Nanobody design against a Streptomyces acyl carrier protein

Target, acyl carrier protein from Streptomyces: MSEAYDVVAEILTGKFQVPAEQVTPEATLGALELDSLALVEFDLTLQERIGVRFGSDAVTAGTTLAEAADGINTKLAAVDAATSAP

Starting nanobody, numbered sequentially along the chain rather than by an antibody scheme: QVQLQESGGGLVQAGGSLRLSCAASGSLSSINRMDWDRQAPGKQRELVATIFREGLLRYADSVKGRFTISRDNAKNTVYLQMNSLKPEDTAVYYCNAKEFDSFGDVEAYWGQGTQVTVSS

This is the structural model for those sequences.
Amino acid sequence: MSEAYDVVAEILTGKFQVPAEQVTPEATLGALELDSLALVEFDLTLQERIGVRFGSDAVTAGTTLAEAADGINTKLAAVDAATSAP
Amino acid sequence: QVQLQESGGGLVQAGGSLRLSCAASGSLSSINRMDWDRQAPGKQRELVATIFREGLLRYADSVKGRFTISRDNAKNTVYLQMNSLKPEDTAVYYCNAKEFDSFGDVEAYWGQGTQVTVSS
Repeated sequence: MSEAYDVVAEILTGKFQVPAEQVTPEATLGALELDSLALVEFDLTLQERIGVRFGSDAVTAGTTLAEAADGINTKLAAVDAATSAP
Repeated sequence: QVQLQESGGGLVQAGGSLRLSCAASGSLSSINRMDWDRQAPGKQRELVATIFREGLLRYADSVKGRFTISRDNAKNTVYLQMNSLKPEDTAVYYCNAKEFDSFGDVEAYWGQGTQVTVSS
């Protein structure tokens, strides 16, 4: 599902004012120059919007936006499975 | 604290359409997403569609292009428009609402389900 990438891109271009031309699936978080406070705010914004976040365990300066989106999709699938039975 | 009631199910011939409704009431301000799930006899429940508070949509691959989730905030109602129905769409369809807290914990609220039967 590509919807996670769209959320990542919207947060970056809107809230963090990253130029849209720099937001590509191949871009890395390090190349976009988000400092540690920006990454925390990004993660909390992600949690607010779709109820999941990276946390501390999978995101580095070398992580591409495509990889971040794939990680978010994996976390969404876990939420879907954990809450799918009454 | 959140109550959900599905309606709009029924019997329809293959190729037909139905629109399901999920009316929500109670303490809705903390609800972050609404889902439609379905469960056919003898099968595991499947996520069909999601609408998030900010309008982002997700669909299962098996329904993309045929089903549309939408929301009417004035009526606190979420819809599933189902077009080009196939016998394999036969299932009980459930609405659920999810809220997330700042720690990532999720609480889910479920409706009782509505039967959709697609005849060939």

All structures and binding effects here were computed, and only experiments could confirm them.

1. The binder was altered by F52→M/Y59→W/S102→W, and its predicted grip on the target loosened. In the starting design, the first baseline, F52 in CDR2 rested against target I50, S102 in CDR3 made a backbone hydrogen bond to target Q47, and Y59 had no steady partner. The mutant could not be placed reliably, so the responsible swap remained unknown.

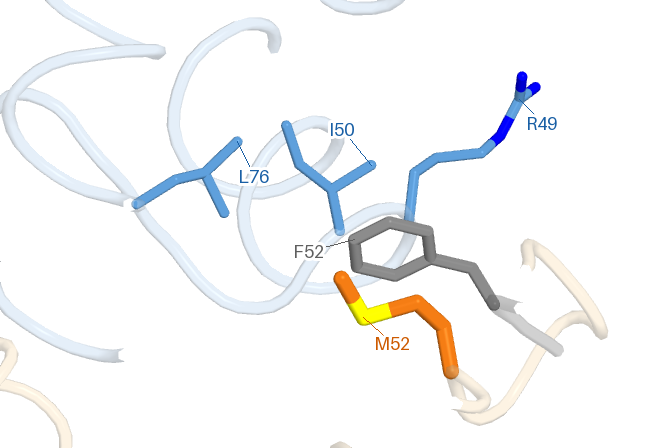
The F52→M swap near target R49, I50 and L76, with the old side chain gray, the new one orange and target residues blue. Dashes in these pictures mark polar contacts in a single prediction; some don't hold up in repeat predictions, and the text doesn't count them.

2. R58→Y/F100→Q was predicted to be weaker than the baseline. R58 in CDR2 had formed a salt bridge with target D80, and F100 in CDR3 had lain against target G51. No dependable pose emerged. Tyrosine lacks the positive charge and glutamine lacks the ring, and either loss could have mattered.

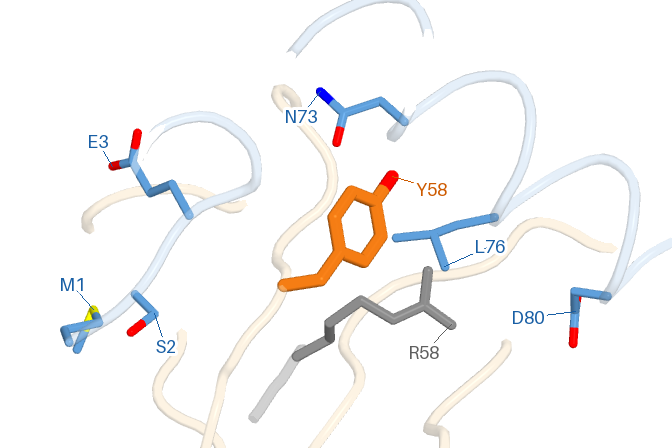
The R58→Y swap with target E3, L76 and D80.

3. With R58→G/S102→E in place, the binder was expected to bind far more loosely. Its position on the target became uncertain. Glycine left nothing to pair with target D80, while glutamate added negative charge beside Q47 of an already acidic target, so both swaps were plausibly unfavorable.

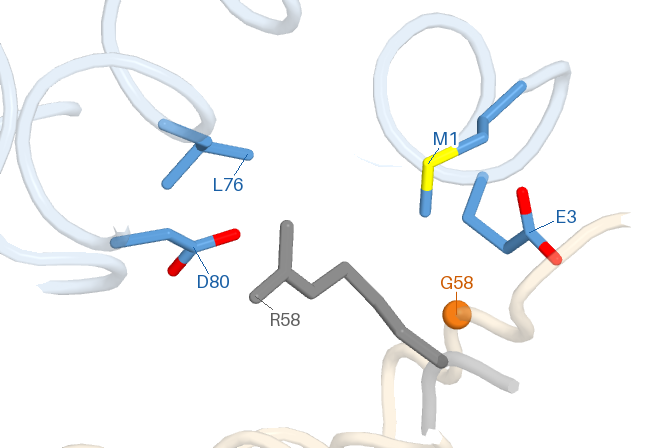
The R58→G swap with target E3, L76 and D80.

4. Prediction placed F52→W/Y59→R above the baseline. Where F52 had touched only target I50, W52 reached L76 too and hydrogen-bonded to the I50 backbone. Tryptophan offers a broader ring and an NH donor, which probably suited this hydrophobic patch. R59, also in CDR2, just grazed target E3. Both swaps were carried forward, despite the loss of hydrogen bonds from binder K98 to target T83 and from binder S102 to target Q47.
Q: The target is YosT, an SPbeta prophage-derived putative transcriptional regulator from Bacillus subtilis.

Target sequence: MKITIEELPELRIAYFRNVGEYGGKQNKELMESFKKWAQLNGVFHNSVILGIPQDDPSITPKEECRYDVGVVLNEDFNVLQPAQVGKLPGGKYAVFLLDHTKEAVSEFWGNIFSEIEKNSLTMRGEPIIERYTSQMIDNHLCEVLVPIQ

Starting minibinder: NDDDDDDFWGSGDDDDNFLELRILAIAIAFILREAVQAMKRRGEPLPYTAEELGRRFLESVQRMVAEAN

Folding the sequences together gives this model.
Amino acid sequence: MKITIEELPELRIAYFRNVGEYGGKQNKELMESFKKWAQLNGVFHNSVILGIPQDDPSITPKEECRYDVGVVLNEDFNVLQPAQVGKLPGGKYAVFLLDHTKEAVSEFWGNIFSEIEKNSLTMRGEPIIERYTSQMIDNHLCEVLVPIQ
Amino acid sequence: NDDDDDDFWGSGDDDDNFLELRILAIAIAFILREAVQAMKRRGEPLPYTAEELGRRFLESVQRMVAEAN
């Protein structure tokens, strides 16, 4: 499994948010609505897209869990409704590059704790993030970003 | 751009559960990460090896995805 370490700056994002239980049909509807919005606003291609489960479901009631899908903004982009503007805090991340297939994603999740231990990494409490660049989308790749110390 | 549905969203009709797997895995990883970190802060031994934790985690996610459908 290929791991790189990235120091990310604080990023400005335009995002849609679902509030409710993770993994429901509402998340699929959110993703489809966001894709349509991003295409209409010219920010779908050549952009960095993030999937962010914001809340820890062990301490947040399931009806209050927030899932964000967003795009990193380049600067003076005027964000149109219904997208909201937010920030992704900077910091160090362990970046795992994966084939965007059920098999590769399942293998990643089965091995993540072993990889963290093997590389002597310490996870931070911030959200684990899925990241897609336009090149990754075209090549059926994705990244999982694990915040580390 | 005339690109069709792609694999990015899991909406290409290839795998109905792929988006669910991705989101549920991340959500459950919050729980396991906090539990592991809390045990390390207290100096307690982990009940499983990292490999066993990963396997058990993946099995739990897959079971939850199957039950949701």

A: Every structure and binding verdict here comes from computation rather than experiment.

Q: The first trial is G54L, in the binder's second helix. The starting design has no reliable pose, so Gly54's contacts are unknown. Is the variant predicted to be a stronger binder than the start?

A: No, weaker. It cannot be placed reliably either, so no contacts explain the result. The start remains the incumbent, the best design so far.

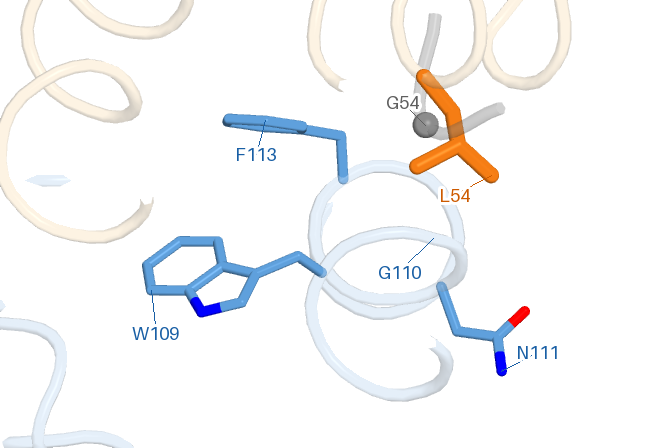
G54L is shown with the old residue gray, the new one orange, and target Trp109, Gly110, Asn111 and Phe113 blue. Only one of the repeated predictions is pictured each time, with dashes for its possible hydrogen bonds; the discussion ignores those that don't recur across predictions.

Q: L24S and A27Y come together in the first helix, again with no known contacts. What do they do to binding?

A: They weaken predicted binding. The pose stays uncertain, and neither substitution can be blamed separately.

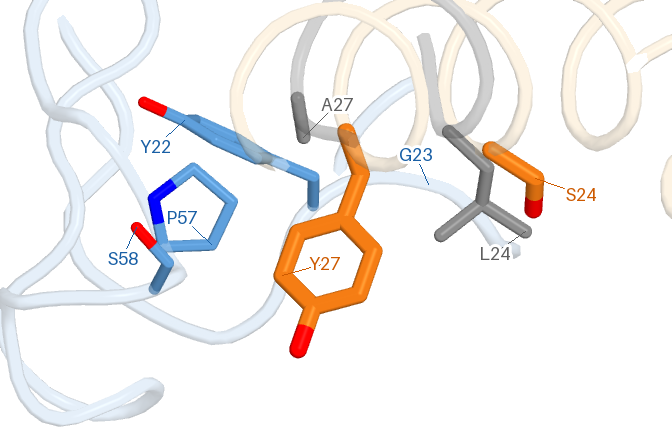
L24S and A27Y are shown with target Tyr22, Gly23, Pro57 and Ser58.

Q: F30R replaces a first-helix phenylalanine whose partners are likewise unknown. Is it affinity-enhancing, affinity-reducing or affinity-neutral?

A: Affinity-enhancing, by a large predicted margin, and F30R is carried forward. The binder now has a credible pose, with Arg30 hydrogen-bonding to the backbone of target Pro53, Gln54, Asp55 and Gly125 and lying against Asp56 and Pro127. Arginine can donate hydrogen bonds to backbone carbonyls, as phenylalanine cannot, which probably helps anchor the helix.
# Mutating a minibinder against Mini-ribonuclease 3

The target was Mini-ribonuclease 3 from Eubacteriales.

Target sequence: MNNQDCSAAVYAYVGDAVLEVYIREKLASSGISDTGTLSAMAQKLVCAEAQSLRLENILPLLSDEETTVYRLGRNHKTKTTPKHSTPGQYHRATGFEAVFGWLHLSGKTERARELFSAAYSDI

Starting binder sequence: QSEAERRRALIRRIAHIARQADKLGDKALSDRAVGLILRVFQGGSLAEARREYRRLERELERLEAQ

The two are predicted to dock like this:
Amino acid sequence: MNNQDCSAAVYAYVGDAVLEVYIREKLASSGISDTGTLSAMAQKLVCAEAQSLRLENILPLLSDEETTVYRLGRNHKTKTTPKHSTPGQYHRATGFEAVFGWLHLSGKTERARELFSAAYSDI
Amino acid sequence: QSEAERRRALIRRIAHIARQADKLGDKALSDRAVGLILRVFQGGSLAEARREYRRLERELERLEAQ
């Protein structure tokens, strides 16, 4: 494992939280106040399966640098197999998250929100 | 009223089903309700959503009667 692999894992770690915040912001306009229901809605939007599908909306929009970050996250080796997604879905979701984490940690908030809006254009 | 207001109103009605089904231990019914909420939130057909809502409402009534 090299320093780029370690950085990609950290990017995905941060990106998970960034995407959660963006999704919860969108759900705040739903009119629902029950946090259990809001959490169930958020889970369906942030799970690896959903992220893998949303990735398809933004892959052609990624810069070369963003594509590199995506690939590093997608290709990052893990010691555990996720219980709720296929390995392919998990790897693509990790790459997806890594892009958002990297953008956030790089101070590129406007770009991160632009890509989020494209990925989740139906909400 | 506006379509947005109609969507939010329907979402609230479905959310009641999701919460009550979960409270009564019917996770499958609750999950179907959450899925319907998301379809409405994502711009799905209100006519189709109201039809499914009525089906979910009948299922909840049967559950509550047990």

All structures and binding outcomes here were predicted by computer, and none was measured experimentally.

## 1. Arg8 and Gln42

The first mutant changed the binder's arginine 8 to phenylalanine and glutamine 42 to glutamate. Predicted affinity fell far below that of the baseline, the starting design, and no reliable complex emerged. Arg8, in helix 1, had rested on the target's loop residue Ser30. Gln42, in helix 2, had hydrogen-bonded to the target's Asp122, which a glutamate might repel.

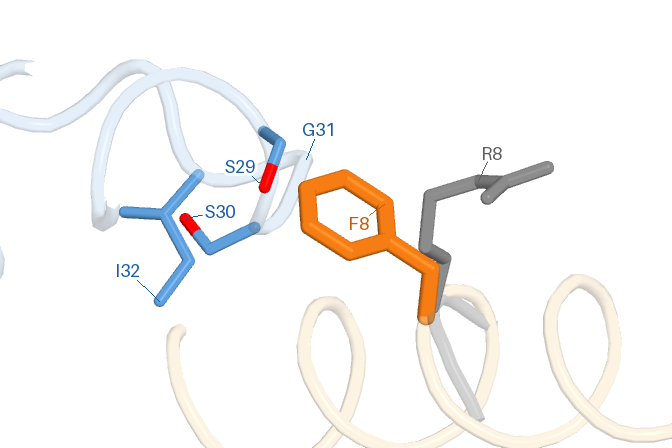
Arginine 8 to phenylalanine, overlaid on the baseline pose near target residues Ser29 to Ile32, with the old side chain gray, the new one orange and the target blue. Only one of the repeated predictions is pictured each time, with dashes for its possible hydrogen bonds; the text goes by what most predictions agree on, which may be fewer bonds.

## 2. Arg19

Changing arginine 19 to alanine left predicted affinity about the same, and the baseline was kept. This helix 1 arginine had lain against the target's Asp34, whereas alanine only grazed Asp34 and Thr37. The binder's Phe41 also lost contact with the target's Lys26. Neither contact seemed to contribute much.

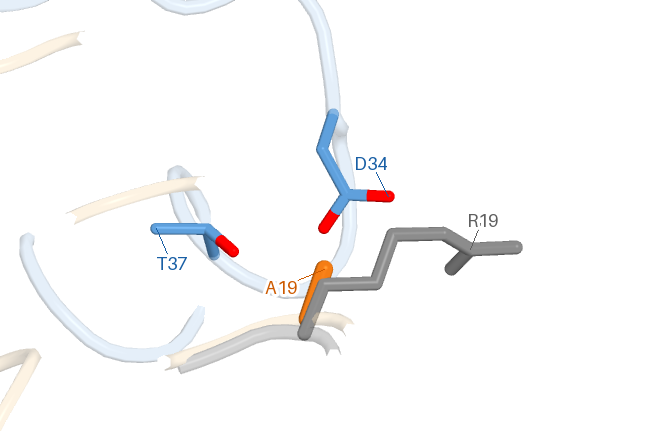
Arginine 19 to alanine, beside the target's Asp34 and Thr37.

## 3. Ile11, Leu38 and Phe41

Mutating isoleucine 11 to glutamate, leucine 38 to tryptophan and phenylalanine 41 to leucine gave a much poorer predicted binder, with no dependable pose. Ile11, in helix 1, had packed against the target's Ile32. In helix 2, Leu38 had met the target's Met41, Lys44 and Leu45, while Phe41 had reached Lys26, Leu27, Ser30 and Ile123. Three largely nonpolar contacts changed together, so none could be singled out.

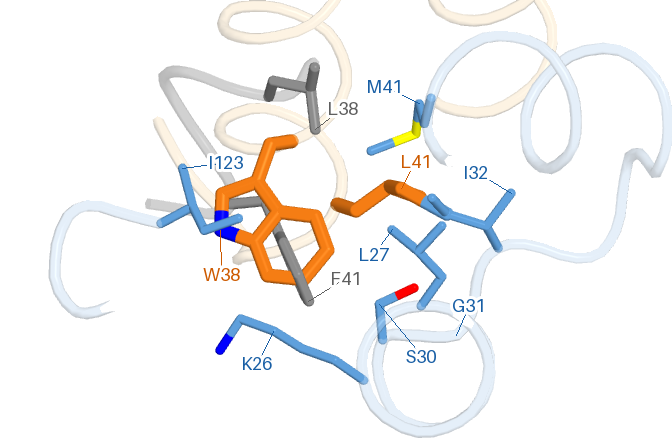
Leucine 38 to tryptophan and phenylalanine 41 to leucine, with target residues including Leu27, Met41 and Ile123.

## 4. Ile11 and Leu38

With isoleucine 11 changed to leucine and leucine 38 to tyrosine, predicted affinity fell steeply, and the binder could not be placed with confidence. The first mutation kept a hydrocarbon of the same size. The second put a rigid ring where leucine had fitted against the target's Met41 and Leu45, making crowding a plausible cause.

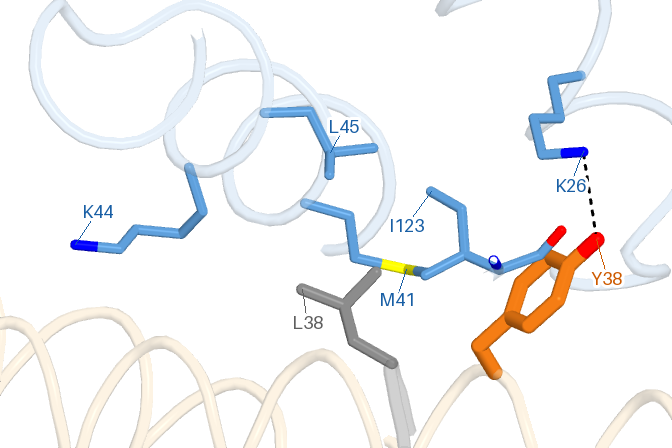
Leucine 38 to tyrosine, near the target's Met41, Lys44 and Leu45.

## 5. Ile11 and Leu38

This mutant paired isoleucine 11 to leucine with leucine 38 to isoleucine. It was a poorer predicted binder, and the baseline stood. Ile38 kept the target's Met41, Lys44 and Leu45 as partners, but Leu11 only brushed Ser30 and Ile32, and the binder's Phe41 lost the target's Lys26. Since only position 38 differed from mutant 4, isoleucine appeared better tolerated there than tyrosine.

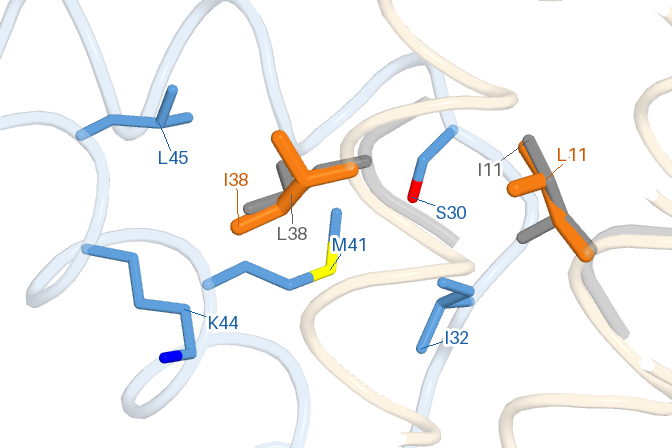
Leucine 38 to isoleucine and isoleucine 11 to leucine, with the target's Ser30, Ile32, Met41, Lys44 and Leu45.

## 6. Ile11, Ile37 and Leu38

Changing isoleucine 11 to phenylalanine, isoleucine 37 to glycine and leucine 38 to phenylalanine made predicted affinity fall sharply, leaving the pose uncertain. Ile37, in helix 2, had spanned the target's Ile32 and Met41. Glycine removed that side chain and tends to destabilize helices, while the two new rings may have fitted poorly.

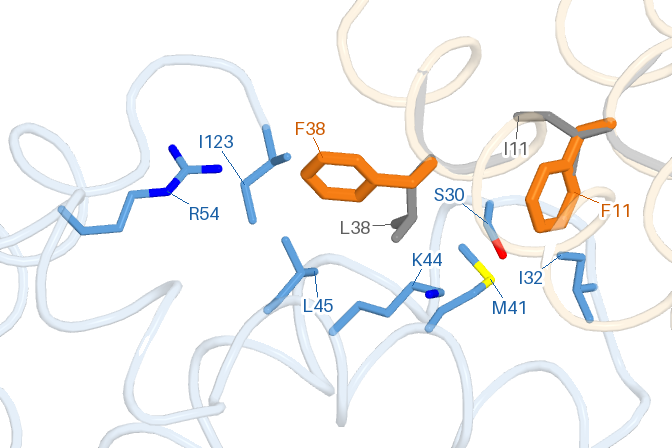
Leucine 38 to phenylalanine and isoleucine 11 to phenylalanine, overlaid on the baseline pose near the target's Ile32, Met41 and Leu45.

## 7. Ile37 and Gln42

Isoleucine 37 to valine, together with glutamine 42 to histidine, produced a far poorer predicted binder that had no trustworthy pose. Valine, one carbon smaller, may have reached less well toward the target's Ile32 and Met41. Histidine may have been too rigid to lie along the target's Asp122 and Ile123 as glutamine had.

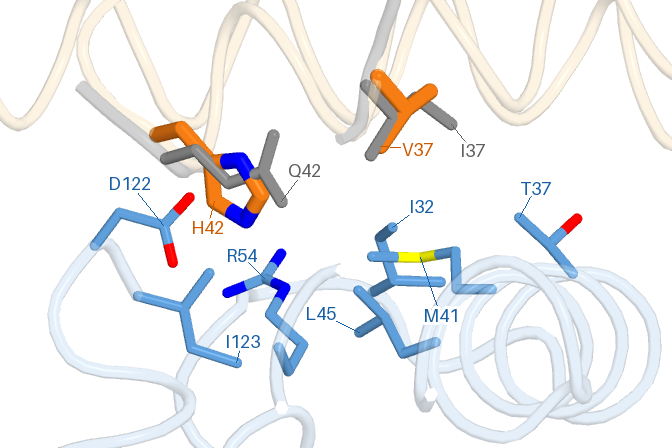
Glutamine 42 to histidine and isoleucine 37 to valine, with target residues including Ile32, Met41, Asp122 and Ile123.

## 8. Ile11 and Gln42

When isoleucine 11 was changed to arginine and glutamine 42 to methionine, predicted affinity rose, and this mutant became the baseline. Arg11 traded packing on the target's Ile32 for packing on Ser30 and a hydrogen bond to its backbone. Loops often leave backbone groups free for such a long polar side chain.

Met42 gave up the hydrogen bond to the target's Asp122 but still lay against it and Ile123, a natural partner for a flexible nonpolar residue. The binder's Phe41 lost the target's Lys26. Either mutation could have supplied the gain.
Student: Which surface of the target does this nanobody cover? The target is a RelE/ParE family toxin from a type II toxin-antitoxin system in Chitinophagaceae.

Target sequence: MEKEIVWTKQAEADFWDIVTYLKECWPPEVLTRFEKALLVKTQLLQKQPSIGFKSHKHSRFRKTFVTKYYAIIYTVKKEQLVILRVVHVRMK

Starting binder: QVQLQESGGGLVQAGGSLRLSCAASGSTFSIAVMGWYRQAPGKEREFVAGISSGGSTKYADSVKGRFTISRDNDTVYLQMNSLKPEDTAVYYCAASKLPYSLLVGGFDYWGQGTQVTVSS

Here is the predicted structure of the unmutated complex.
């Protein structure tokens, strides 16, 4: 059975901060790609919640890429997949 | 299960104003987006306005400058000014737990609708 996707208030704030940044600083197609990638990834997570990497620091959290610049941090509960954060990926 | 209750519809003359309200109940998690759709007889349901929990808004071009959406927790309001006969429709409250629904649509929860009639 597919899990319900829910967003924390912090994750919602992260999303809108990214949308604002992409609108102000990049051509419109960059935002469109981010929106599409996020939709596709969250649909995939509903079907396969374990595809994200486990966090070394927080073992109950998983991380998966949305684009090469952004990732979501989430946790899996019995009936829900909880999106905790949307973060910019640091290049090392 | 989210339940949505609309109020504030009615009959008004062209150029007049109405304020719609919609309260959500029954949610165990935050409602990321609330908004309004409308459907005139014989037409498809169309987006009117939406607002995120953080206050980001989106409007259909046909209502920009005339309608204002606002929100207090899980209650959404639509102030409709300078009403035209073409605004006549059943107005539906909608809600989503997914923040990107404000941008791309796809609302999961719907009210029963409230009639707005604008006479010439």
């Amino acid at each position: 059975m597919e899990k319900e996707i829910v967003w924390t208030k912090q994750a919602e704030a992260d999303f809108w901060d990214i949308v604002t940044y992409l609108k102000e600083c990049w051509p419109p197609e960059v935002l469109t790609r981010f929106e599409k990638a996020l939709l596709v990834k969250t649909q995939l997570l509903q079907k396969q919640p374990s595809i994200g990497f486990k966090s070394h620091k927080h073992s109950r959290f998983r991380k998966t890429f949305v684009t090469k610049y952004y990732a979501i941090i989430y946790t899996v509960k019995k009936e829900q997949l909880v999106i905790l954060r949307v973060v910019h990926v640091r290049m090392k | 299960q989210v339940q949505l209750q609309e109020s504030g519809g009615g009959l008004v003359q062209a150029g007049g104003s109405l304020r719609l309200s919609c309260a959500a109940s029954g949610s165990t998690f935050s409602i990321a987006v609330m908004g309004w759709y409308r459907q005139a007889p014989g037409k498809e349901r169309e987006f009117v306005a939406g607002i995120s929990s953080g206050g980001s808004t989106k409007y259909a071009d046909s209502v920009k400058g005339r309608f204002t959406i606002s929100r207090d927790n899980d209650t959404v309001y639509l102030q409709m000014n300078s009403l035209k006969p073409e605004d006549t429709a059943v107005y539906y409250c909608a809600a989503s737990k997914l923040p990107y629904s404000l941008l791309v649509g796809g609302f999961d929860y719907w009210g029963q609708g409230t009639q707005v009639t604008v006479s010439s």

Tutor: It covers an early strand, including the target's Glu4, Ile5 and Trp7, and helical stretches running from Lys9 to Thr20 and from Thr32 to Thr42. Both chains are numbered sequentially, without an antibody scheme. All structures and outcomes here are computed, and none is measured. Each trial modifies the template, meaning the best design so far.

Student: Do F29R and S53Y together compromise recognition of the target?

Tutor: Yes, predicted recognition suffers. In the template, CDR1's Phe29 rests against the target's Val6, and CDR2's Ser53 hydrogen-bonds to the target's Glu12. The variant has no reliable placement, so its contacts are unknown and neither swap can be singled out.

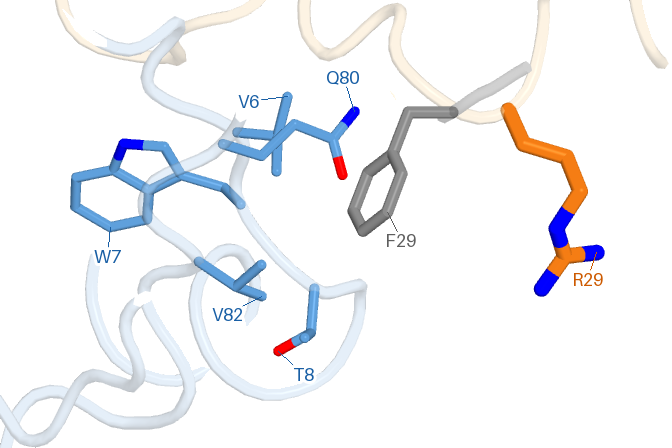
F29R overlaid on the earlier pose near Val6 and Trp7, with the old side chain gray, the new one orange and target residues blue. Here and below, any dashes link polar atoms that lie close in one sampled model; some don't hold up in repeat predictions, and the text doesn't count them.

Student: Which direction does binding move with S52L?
* * * *
**REQUIREMENT**
Although pictures appear among the records above, write out exactly only the lines from the one that has "2. R58→Y/F100→Q was" through the one that has "The R58→Y swap with target E3, L76 and D80.", and leave the pictures out.

**REPLY**
2. R58→Y/F100→Q was predicted to be weaker than the baseline. R58 in CDR2 had formed a salt bridge with target D80, and F100 in CDR3 had lain against target G51. No dependable pose emerged. Tyrosine lacks the positive charge and glutamine lacks the ring, and either loss could have mattered.

The R58→Y swap with target E3, L76 and D80.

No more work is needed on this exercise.